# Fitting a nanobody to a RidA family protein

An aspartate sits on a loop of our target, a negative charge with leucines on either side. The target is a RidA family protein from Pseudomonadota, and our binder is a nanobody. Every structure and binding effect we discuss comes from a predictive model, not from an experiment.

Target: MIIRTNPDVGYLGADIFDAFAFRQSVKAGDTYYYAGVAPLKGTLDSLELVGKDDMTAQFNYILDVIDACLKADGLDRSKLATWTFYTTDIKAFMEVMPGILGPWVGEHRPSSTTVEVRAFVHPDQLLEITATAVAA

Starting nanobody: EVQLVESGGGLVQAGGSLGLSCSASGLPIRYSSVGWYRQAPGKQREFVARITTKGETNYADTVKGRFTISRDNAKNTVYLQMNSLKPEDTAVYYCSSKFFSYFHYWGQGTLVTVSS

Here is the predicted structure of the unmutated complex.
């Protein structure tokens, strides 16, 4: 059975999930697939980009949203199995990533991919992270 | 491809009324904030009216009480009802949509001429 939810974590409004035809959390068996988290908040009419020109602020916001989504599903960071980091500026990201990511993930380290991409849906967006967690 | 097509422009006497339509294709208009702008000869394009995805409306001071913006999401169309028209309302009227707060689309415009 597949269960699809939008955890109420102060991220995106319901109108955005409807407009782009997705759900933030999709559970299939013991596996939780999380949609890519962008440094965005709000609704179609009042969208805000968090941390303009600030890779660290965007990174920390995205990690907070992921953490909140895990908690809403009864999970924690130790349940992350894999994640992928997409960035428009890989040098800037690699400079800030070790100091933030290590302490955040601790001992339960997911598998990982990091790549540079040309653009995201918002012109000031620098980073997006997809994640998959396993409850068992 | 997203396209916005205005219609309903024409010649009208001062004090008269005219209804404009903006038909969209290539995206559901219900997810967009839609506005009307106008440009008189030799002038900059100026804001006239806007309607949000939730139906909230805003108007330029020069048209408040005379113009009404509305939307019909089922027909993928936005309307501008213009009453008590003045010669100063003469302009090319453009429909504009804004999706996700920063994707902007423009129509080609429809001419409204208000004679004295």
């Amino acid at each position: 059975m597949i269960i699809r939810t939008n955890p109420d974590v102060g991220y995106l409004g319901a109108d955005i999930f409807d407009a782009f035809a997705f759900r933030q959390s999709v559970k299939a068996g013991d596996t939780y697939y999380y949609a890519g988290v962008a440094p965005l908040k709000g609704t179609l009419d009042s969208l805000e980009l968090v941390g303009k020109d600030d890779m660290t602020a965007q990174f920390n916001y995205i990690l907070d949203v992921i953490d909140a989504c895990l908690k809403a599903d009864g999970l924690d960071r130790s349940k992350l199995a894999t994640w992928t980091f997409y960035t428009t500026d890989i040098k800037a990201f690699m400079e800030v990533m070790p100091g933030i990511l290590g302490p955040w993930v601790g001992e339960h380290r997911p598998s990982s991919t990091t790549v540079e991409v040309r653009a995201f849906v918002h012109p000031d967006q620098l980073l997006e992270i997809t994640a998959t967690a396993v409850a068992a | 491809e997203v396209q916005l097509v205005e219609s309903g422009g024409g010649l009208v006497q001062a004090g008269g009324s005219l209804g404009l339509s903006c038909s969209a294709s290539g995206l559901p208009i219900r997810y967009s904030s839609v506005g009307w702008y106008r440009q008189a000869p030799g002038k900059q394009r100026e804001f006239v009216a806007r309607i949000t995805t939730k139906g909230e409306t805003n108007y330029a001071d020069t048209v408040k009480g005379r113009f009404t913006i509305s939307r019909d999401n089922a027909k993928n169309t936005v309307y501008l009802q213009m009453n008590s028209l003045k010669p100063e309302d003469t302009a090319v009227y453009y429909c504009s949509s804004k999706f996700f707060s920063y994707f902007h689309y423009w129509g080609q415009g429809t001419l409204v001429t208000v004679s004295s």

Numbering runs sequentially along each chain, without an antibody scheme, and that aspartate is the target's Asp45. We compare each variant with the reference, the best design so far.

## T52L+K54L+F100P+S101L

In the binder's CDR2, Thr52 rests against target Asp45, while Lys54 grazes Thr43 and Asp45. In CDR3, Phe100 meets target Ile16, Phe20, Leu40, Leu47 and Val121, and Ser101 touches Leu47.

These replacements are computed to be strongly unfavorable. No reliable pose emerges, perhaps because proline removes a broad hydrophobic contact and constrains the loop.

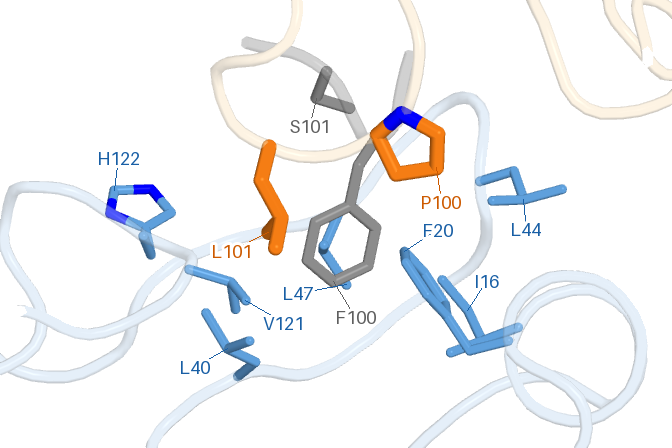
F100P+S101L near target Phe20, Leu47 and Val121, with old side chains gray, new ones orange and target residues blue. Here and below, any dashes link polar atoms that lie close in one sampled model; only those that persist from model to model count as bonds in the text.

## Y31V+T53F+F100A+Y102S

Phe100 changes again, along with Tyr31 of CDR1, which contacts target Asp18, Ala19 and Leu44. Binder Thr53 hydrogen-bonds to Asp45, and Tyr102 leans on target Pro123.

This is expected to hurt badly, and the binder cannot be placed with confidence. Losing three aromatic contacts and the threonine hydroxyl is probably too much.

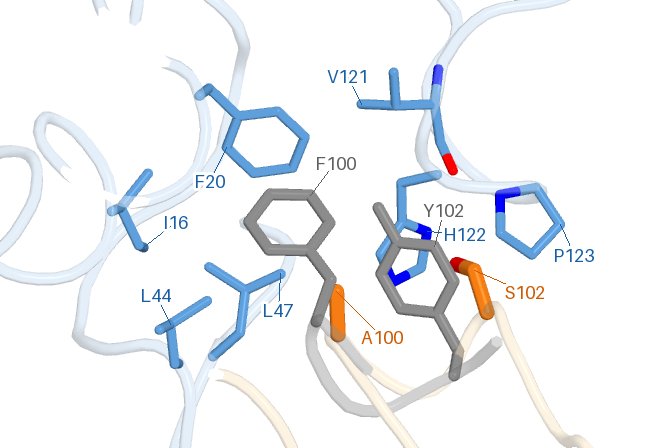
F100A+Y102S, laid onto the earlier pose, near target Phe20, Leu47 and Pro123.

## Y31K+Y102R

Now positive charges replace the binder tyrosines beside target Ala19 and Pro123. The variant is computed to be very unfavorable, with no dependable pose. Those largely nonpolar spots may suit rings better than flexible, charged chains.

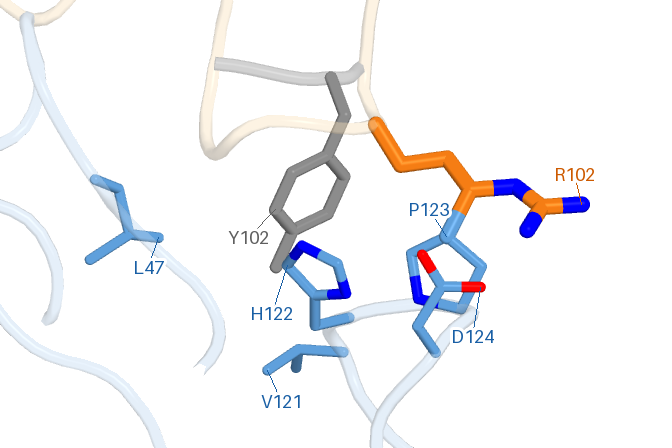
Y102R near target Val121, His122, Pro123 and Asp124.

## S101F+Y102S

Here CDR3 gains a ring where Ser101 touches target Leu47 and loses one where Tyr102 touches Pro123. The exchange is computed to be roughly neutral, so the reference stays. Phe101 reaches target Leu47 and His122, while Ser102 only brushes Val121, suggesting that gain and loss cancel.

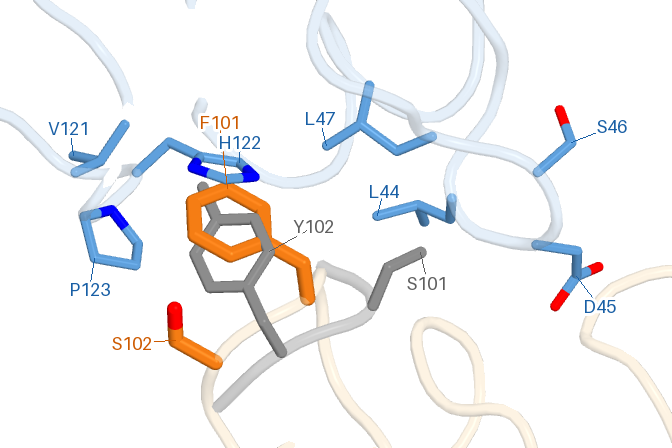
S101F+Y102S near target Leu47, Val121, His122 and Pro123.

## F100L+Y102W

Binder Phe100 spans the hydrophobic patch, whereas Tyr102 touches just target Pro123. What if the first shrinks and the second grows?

---

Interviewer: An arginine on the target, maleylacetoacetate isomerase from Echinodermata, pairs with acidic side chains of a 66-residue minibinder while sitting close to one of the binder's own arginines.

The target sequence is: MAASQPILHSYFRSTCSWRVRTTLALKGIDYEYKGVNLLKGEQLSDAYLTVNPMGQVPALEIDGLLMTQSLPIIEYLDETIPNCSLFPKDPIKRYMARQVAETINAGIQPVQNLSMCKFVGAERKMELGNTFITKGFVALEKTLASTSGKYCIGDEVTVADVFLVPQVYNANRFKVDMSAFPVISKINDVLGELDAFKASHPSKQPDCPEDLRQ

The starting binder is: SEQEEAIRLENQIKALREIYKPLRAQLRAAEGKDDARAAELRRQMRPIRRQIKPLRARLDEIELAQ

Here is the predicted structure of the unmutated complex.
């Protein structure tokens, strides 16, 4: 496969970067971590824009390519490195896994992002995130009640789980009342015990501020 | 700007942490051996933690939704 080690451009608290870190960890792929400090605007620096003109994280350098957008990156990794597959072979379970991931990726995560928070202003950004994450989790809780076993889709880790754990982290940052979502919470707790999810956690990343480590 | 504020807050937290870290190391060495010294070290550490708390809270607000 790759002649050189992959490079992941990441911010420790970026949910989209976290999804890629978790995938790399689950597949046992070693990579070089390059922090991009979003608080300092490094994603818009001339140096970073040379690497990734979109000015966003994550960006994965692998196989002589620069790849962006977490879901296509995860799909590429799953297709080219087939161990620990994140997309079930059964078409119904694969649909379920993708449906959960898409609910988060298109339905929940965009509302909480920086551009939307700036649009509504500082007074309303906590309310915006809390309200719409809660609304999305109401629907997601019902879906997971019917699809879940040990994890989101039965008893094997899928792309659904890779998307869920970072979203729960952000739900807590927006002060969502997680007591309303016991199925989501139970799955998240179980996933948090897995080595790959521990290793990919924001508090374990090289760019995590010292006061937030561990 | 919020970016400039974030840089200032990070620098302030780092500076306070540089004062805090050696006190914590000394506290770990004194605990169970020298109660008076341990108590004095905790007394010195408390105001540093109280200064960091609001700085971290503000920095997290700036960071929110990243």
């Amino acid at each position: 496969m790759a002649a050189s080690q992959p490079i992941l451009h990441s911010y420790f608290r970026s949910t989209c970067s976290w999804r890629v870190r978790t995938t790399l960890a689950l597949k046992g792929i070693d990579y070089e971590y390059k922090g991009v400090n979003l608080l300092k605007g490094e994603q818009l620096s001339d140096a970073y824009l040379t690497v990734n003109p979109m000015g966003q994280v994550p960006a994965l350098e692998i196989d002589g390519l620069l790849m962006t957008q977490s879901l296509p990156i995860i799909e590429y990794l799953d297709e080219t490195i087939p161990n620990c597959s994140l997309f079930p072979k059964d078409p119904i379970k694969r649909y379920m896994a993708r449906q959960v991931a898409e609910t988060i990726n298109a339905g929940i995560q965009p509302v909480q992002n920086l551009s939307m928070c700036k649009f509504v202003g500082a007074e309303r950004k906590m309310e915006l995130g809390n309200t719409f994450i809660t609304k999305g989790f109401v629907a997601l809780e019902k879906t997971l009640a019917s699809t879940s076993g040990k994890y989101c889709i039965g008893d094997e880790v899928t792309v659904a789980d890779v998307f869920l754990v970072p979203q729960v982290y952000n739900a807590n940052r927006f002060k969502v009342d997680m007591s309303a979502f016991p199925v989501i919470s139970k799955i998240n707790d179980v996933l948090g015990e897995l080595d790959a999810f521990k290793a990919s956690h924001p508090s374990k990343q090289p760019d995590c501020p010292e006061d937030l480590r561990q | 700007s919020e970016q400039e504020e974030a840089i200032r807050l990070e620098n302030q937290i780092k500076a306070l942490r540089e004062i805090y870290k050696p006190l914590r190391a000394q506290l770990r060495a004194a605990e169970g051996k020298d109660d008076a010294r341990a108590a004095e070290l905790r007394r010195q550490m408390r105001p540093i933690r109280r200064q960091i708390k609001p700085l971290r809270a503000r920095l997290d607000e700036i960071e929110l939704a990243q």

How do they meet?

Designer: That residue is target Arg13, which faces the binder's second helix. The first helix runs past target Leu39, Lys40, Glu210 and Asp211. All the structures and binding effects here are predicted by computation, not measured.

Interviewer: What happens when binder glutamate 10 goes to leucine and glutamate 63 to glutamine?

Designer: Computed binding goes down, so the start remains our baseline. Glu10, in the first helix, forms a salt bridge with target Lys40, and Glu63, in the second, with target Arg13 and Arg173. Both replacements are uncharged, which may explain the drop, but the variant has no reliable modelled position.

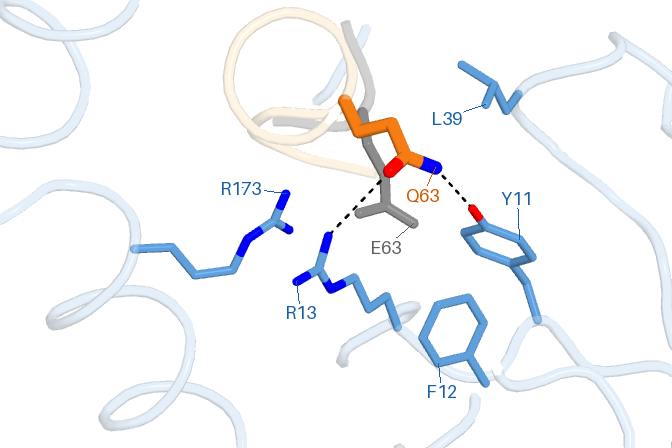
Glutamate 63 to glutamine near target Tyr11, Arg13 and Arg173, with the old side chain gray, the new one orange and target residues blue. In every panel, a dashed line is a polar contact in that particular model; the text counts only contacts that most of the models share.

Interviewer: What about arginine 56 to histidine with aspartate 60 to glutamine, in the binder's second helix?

_Problem description_: A single number is required: the count of lines in the data that include the string "family".

_Your response_: 2